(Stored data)
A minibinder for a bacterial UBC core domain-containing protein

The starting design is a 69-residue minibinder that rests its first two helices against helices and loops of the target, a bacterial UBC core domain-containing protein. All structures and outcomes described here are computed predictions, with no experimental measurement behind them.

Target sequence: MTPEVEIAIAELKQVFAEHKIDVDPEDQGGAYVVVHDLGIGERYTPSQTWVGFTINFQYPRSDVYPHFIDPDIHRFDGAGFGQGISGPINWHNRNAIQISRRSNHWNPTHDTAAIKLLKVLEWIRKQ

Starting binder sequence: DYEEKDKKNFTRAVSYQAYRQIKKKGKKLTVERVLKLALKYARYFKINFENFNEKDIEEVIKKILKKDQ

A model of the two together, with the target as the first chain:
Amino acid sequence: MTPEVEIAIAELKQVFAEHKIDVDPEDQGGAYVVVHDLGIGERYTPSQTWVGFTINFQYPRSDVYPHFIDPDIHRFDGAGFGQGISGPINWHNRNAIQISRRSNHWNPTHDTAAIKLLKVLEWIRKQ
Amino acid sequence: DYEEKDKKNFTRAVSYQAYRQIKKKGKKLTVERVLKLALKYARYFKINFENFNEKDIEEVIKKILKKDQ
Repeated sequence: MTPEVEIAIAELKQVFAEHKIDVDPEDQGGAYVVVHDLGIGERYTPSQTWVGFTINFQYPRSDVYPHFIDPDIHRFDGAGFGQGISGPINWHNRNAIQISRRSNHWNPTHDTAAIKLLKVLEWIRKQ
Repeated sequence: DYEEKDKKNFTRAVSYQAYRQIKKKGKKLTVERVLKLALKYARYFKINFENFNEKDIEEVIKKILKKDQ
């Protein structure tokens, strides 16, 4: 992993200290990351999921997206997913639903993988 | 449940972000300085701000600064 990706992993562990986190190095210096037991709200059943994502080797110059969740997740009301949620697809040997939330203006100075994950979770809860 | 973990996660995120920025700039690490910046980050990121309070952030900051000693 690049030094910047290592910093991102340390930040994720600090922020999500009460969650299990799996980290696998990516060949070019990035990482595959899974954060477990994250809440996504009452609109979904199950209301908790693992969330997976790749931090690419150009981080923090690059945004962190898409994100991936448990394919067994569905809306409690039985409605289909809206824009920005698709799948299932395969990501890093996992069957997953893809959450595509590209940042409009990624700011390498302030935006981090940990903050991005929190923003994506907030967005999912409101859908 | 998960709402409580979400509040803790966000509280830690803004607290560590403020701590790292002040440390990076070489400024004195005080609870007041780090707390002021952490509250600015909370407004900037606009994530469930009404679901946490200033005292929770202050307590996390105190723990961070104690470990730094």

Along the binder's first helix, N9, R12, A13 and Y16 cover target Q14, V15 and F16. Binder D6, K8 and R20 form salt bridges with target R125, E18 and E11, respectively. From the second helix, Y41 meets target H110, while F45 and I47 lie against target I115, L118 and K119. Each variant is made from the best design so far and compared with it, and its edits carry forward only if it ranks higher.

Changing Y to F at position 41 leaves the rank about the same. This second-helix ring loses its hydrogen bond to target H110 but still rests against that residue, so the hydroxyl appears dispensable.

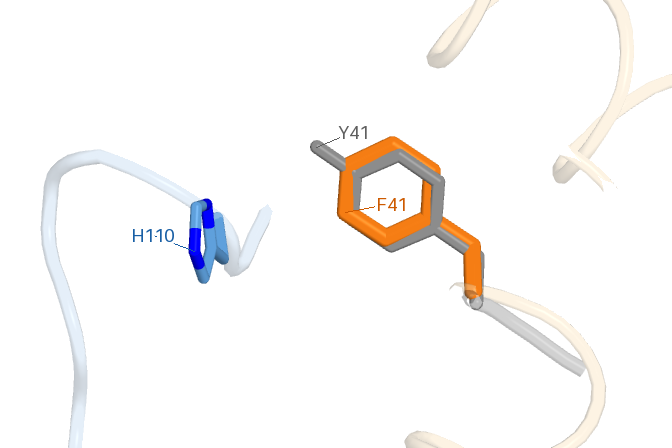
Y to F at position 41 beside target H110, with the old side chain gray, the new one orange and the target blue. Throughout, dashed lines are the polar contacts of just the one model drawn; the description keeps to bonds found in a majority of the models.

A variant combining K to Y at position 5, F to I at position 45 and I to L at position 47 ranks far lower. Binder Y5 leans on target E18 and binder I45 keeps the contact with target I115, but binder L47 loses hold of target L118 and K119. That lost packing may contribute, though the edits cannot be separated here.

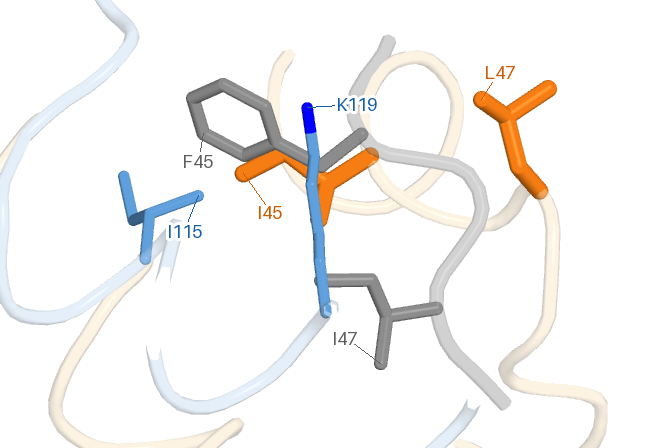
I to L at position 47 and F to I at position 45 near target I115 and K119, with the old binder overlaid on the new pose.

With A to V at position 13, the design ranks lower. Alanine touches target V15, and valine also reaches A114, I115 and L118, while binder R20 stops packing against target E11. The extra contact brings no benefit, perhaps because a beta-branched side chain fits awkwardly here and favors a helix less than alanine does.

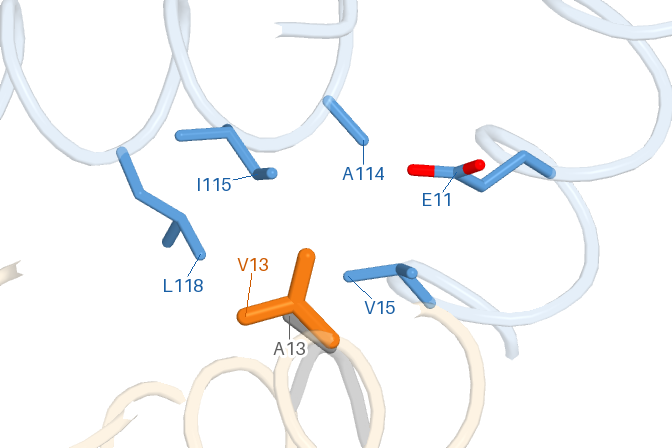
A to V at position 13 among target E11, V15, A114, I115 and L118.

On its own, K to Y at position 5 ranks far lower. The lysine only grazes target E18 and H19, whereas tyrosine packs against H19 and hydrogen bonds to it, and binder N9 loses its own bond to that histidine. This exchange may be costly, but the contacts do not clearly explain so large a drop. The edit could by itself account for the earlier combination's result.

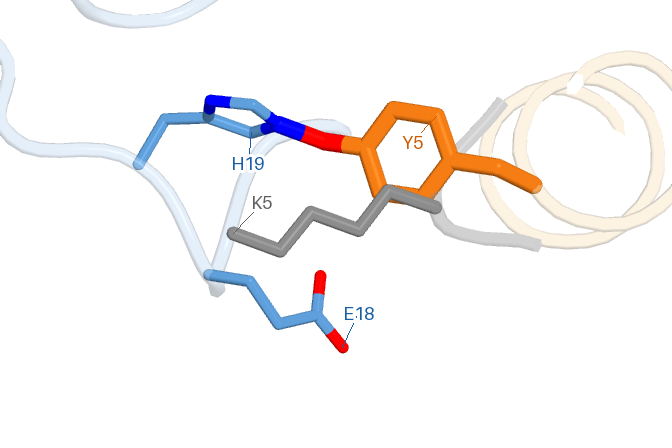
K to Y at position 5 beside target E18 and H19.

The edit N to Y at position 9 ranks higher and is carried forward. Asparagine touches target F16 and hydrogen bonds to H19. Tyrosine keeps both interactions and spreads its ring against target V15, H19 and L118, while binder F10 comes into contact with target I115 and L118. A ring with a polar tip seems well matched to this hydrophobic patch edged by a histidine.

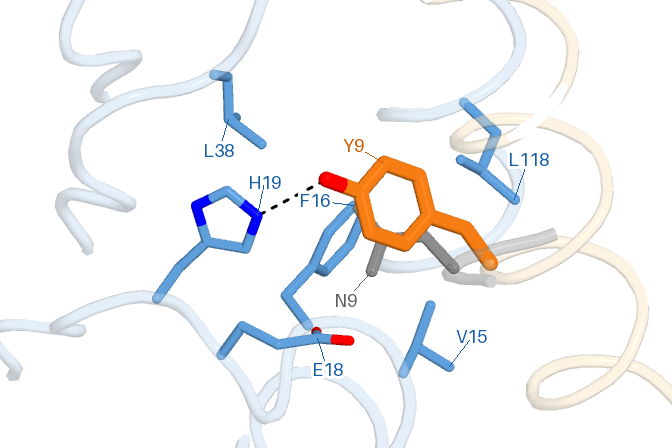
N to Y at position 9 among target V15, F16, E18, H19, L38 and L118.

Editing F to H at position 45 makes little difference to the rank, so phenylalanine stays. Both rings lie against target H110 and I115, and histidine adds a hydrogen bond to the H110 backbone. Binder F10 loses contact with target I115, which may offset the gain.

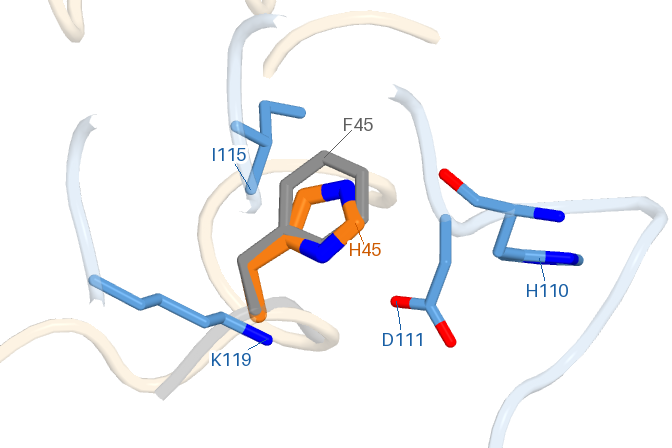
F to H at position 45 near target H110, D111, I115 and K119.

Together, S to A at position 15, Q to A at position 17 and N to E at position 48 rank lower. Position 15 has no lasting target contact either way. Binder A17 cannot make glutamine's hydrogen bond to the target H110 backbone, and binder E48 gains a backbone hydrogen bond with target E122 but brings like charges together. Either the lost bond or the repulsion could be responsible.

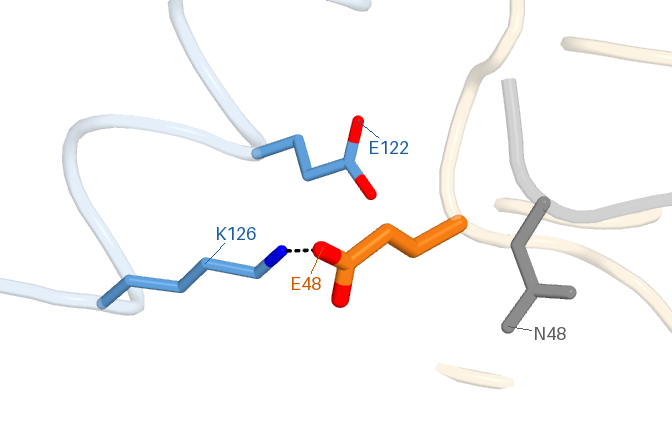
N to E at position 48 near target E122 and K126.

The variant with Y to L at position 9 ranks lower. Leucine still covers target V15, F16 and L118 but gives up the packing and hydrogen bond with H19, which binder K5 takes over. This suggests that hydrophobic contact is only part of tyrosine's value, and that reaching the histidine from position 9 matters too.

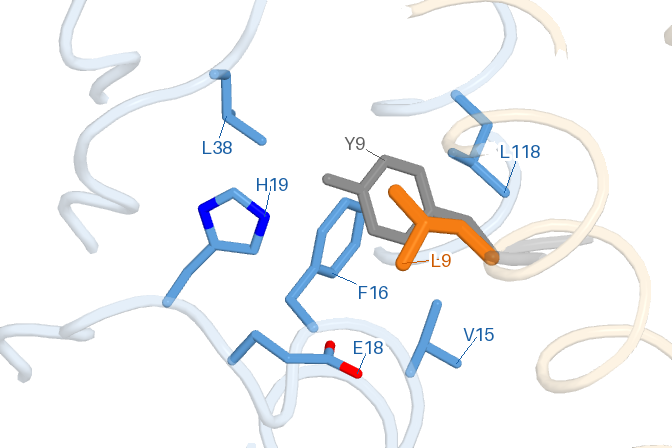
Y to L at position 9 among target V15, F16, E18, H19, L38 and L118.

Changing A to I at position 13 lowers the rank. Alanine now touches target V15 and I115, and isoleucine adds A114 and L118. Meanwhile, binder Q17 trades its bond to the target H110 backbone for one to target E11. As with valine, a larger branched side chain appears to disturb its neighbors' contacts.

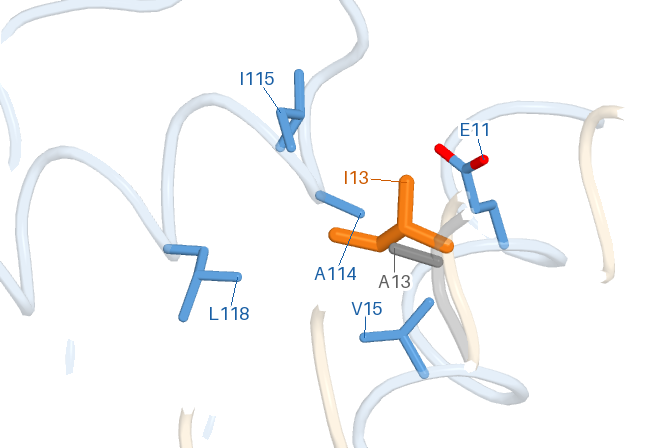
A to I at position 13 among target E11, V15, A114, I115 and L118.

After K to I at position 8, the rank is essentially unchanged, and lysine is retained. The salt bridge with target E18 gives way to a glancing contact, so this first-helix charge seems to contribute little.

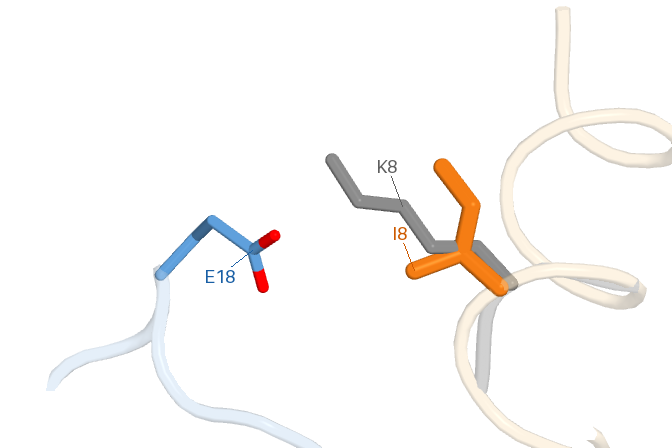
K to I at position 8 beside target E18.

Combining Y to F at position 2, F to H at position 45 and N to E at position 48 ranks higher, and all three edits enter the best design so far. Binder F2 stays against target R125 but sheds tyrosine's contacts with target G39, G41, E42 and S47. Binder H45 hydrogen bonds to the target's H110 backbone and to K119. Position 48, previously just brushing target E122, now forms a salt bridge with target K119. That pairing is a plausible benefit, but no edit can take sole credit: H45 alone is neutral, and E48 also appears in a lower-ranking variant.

» WHAT THE TASK ASKS: From the first line to the last, reproduce the records above exactly and skip the pictures.

» ANSWER SECTION:
A minibinder for a bacterial UBC core domain-containing protein

The starting design is a 69-residue minibinder that rests its first two helices against helices and loops of the target, a bacterial UBC core domain-containing protein. All structures and outcomes described here are computed predictions, with no experimental measurement behind them.

Target sequence: MTPEVEIAIAELKQVFAEHKIDVDPEDQGGAYVVVHDLGIGERYTPSQTWVGFTINFQYPRSDVYPHFIDPDIHRFDGAGFGQGISGPINWHNRNAIQISRRSNHWNPTHDTAAIKLLKVLEWIRKQ

Starting binder sequence: DYEEKDKKNFTRAVSYQAYRQIKKKGKKLTVERVLKLALKYARYFKINFENFNEKDIEEVIKKILKKDQ

A model of the two together, with the target as the first chain:
Amino acid sequence: MTPEVEIAIAELKQVFAEHKIDVDPEDQGGAYVVVHDLGIGERYTPSQTWVGFTINFQYPRSDVYPHFIDPDIHRFDGAGFGQGISGPINWHNRNAIQISRRSNHWNPTHDTAAIKLLKVLEWIRKQ
Amino acid sequence: DYEEKDKKNFTRAVSYQAYRQIKKKGKKLTVERVLKLALKYARYFKINFENFNEKDIEEVIKKILKKDQ
Repeated sequence: MTPEVEIAIAELKQVFAEHKIDVDPEDQGGAYVVVHDLGIGERYTPSQTWVGFTINFQYPRSDVYPHFIDPDIHRFDGAGFGQGISGPINWHNRNAIQISRRSNHWNPTHDTAAIKLLKVLEWIRKQ
Repeated sequence: DYEEKDKKNFTRAVSYQAYRQIKKKGKKLTVERVLKLALKYARYFKINFENFNEKDIEEVIKKILKKDQ
């Protein structure tokens, strides 16, 4: 992993200290990351999921997206997913639903993988 | 449940972000300085701000600064 990706992993562990986190190095210096037991709200059943994502080797110059969740997740009301949620697809040997939330203006100075994950979770809860 | 973990996660995120920025700039690490910046980050990121309070952030900051000693 690049030094910047290592910093991102340390930040994720600090922020999500009460969650299990799996980290696998990516060949070019990035990482595959899974954060477990994250809440996504009452609109979904199950209301908790693992969330997976790749931090690419150009981080923090690059945004962190898409994100991936448990394919067994569905809306409690039985409605289909809206824009920005698709799948299932395969990501890093996992069957997953893809959450595509590209940042409009990624700011390498302030935006981090940990903050991005929190923003994506907030967005999912409101859908 | 998960709402409580979400509040803790966000509280830690803004607290560590403020701590790292002040440390990076070489400024004195005080609870007041780090707390002021952490509250600015909370407004900037606009994530469930009404679901946490200033005292929770202050307590996390105190723990961070104690470990730094």

Along the binder's first helix, N9, R12, A13 and Y16 cover target Q14, V15 and F16. Binder D6, K8 and R20 form salt bridges with target R125, E18 and E11, respectively. From the second helix, Y41 meets target H110, while F45 and I47 lie against target I115, L118 and K119. Each variant is made from the best design so far and compared with it, and its edits carry forward only if it ranks higher.

Changing Y to F at position 41 leaves the rank about the same. This second-helix ring loses its hydrogen bond to target H110 but still rests against that residue, so the hydroxyl appears dispensable.

Y to F at position 41 beside target H110, with the old side chain gray, the new one orange and the target blue. Throughout, dashed lines are the polar contacts of just the one model drawn; the description keeps to bonds found in a majority of the models.

A variant combining K to Y at position 5, F to I at position 45 and I to L at position 47 ranks far lower. Binder Y5 leans on target E18 and binder I45 keeps the contact with target I115, but binder L47 loses hold of target L118 and K119. That lost packing may contribute, though the edits cannot be separated here.

I to L at position 47 and F to I at position 45 near target I115 and K119, with the old binder overlaid on the new pose.

With A to V at position 13, the design ranks lower. Alanine touches target V15, and valine also reaches A114, I115 and L118, while binder R20 stops packing against target E11. The extra contact brings no benefit, perhaps because a beta-branched side chain fits awkwardly here and favors a helix less than alanine does.

A to V at position 13 among target E11, V15, A114, I115 and L118.

On its own, K to Y at position 5 ranks far lower. The lysine only grazes target E18 and H19, whereas tyrosine packs against H19 and hydrogen bonds to it, and binder N9 loses its own bond to that histidine. This exchange may be costly, but the contacts do not clearly explain so large a drop. The edit could by itself account for the earlier combination's result.

K to Y at position 5 beside target E18 and H19.

The edit N to Y at position 9 ranks higher and is carried forward. Asparagine touches target F16 and hydrogen bonds to H19. Tyrosine keeps both interactions and spreads its ring against target V15, H19 and L118, while binder F10 comes into contact with target I115 and L118. A ring with a polar tip seems well matched to this hydrophobic patch edged by a histidine.

N to Y at position 9 among target V15, F16, E18, H19, L38 and L118.

Editing F to H at position 45 makes little difference to the rank, so phenylalanine stays. Both rings lie against target H110 and I115, and histidine adds a hydrogen bond to the H110 backbone. Binder F10 loses contact with target I115, which may offset the gain.

F to H at position 45 near target H110, D111, I115 and K119.

Together, S to A at position 15, Q to A at position 17 and N to E at position 48 rank lower. Position 15 has no lasting target contact either way. Binder A17 cannot make glutamine's hydrogen bond to the target H110 backbone, and binder E48 gains a backbone hydrogen bond with target E122 but brings like charges together. Either the lost bond or the repulsion could be responsible.

N to E at position 48 near target E122 and K126.

The variant with Y to L at position 9 ranks lower. Leucine still covers target V15, F16 and L118 but gives up the packing and hydrogen bond with H19, which binder K5 takes over. This suggests that hydrophobic contact is only part of tyrosine's value, and that reaching the histidine from position 9 matters too.

Y to L at position 9 among target V15, F16, E18, H19, L38 and L118.

Changing A to I at position 13 lowers the rank. Alanine now touches target V15 and I115, and isoleucine adds A114 and L118. Meanwhile, binder Q17 trades its bond to the target H110 backbone for one to target E11. As with valine, a larger branched side chain appears to disturb its neighbors' contacts.

A to I at position 13 among target E11, V15, A114, I115 and L118.

After K to I at position 8, the rank is essentially unchanged, and lysine is retained. The salt bridge with target E18 gives way to a glancing contact, so this first-helix charge seems to contribute little.

K to I at position 8 beside target E18.

Combining Y to F at position 2, F to H at position 45 and N to E at position 48 ranks higher, and all three edits enter the best design so far. Binder F2 stays against target R125 but sheds tyrosine's contacts with target G39, G41, E42 and S47. Binder H45 hydrogen bonds to the target's H110 backbone and to K119. Position 48, previously just brushing target E122, now forms a salt bridge with target K119. That pairing is a plausible benefit, but no edit can take sole credit: H45 alone is neutral, and E48 also appears in a lower-ranking variant.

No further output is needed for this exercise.